→ WHAT THE TASK REQUIRES: Search the data for the word "family" and copy every line where it occurs.

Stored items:
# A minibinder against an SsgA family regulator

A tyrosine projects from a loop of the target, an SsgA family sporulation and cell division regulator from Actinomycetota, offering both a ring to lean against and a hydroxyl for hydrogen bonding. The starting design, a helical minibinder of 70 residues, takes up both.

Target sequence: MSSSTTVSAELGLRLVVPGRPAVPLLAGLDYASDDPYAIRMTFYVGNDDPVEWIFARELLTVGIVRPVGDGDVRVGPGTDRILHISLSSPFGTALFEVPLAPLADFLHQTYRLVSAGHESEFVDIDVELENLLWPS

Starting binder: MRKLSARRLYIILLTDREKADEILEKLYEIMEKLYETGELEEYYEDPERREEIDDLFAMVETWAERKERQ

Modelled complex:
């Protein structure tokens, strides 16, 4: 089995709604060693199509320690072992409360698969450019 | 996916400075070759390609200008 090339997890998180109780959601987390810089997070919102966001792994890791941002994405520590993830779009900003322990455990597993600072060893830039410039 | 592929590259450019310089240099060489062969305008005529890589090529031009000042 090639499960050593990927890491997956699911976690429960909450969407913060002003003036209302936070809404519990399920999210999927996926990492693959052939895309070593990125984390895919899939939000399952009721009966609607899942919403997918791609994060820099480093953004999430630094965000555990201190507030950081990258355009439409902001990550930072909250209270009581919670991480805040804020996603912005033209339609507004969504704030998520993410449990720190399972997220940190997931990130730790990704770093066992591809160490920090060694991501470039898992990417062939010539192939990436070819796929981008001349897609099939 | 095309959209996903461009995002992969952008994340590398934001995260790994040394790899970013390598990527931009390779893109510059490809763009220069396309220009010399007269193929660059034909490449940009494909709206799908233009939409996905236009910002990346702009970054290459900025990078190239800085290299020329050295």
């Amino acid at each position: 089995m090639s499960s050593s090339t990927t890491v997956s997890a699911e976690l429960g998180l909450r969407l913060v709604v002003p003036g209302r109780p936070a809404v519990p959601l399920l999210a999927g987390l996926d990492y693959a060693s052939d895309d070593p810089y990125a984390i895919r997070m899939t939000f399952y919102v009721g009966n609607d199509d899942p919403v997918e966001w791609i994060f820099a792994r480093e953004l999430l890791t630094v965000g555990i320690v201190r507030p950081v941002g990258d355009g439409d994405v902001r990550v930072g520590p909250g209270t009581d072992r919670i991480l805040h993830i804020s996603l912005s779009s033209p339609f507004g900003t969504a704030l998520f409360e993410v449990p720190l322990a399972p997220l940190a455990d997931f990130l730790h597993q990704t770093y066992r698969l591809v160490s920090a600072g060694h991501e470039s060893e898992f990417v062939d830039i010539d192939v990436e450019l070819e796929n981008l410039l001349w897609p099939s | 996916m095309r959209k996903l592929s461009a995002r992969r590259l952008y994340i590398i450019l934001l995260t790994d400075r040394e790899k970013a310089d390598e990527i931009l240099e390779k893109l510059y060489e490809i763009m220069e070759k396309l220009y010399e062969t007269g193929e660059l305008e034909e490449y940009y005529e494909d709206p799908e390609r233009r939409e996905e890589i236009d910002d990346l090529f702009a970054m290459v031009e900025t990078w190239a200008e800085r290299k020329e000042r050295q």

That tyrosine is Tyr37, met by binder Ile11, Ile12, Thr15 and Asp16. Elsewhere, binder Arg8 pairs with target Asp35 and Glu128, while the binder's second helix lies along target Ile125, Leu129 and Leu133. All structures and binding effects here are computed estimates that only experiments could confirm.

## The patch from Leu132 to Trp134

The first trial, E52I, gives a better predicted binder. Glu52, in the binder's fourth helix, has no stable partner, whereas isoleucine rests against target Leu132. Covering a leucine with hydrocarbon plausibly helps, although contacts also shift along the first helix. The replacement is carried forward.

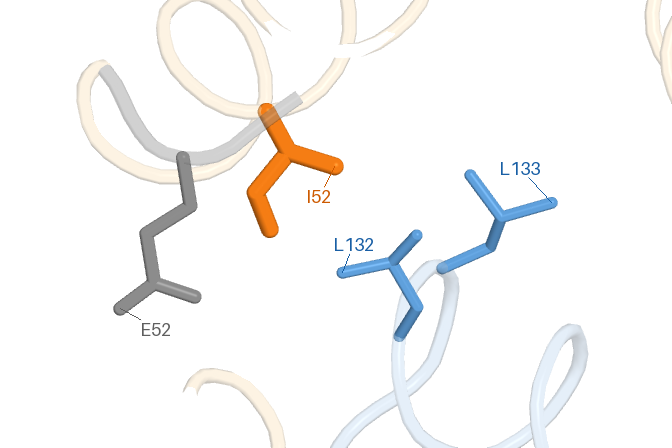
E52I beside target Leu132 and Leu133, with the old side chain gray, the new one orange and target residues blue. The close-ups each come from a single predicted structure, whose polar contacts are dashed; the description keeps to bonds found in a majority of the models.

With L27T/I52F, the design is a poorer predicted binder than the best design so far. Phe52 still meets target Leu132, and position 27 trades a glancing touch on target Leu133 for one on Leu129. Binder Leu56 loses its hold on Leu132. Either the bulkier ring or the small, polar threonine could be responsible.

→ TASK RESULT:
# A minibinder against an SsgA family regulator
A tyrosine projects from a loop of the target, an SsgA family sporulation and cell division regulator from Actinomycetota, offering both a ring to lean against and a hydroxyl for hydrogen bonding. The starting design, a helical minibinder of 70 residues, takes up both.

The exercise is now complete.